VIDEO: Inside Göss – the world’s first major carbon-neutral brewery

Fancy a beer with a net-zero carbon footprint? Join edie editor Luke Nicholls high up in the Austrian mountains for a behind-the-scenes video tour of the first large-scale carbon-neutral brewery in the world.


The Heineken Company has unveiled its Gösser beer brewery in the village of Göss – home to 25,000 people and the Mur River, which feeds into the Danube.

The Göss brewery, which can be traced back to in 960AD, has recently undergone a radical transformation in an effort to reduce its carbon emissions from around 3,000 tonnes a year down to zero.

In this exclusive video, Heineken takes edie on a tour of its Gösser brewery, providing a first-hand experience of the transition from a heritage brewery to a state-of-the-art sustainable operation.

Video: Inside Göss – the world’s first major carbon-neutral brewery

Now producing 1.4 million bottles of Austria’s Gösser lager every day, the brewery is powered entirely by renewable and re-usable energy sources including hydropower, solar PV, waste heat from a neighbouring sawmill, and biogas generated via an innovative spent grain fermentation process.

The brewery has also delivered major improvements in resource efficiency, with a new boiling system requiring less electricity and water; 90% of waste heat generated in the brewing process re-used to heat water; and a huge 90% of standard 0.5L beer bottles returned, cleaned (with steam generated from the spent grain fermentation process), and re-used.

‘Gift for life’

In the video, edie meets the man behind the transformation – Göss brew master Andreas Werner, who has spearheaded the site’s 10-year sustainability journey.

“We started with the idea to reduce our consumptions and then we came to a deeper understanding of consumer habits and of our losses, and we came up with new ideas we never had before,” Werner says in the video.

“All of the things we invested in had a positive business case – we always had an open ear for our ideas because we had a business case in our hand; we could prove that our measures would not make beer production more expensive.

“To be able to make a brewery more environmentally friendly is really a present – it’s a gift for life.”

Success story

We then sit down with Heineken’s director of global sustainable development Michael Dickstein, who explains how this jewel in the beermaker’s crown is now being used as a shining example of what can be achieved across the business as it strives for a 40% reduction in emissions from production by 2020, from a 2008 baseline.
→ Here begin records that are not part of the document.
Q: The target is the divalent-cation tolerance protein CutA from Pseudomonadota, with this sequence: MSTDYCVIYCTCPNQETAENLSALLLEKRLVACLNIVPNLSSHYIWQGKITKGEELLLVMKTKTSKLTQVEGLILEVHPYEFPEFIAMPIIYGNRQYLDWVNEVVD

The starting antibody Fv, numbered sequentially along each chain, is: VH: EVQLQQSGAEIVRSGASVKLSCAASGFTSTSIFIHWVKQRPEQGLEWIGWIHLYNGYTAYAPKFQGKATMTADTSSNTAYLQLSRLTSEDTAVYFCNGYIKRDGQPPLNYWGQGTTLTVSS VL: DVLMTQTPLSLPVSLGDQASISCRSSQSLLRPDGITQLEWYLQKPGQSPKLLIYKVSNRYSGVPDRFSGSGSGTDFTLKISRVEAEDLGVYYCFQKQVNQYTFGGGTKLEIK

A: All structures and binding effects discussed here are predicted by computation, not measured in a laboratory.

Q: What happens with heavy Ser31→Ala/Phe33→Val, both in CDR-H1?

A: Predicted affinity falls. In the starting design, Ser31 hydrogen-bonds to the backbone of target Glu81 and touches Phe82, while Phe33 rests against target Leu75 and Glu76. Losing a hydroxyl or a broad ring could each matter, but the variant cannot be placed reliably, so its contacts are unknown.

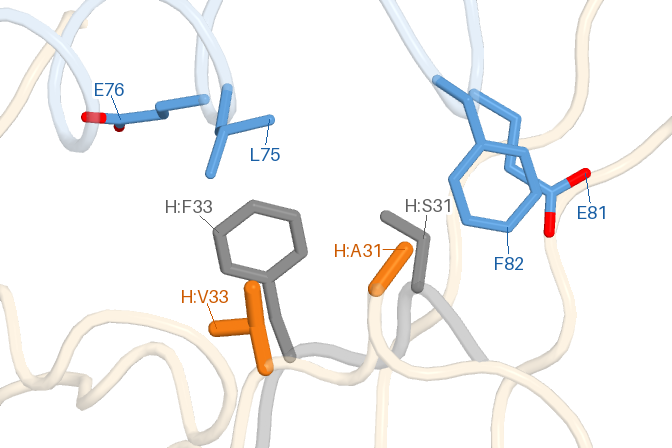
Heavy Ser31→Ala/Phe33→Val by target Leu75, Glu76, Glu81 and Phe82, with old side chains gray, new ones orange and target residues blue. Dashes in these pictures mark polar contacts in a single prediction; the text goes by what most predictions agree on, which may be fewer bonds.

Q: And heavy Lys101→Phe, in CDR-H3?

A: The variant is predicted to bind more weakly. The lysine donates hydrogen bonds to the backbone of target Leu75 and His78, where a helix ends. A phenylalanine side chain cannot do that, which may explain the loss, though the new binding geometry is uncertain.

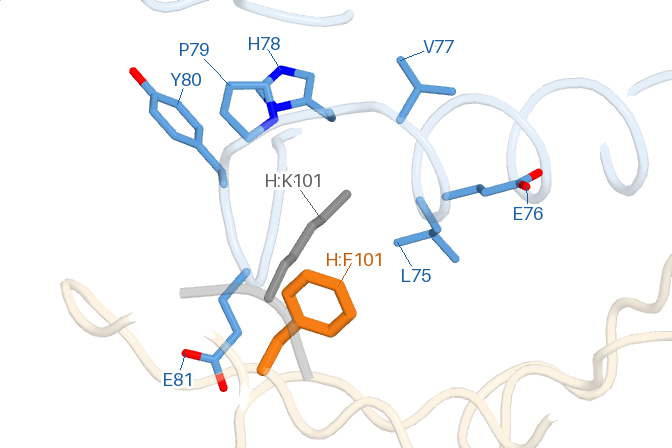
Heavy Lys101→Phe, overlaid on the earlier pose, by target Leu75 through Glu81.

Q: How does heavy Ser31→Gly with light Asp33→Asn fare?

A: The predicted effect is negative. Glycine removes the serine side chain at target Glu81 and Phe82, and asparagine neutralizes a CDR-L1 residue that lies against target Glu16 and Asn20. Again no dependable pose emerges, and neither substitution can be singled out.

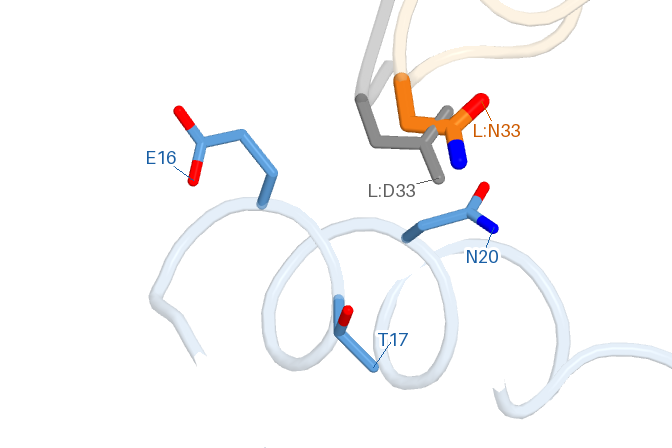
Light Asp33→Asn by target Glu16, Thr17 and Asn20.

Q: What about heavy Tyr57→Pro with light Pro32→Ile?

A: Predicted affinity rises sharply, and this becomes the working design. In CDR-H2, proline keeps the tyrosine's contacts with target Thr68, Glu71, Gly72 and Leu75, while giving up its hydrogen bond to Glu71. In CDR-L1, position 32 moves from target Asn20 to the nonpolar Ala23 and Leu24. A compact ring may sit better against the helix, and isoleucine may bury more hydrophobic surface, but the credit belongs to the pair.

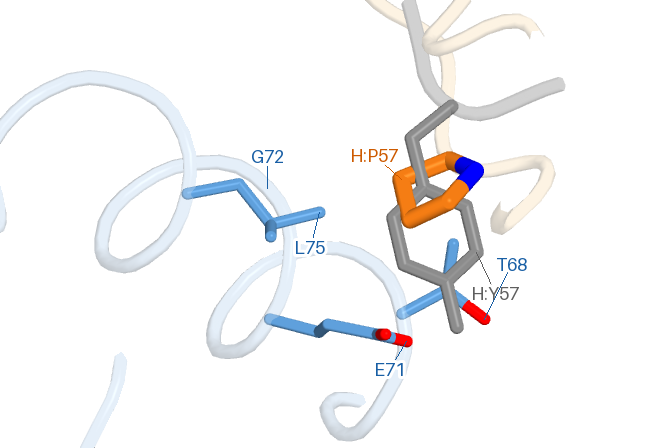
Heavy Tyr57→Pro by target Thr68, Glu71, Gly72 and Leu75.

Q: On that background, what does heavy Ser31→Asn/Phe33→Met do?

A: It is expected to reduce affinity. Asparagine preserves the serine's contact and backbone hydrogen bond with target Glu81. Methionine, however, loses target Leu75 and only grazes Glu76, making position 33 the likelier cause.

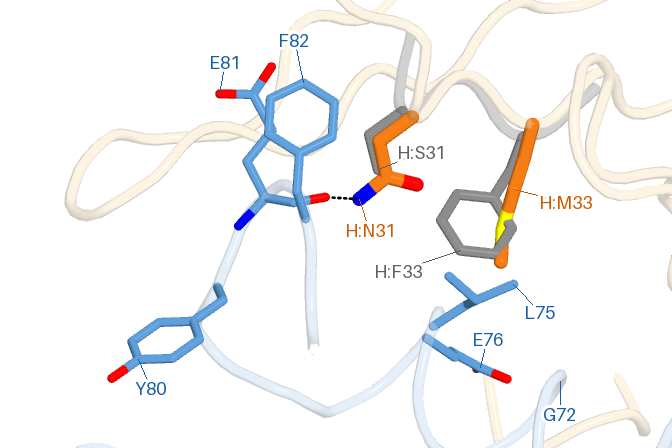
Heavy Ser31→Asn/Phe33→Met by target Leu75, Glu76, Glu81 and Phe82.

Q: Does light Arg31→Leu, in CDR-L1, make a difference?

“Who would have thought that, 10 years ago, when Andreas started out on his journey, we would have a brewery that is 100% carbon-neutral, and a role model for the entire Heineken organisation around the world.

“We have made major progress on CO2 emissions in the past couple of years and I’m very confident that we will be able to meet our 2020 targets. I do believe that we can take many, many more steps.”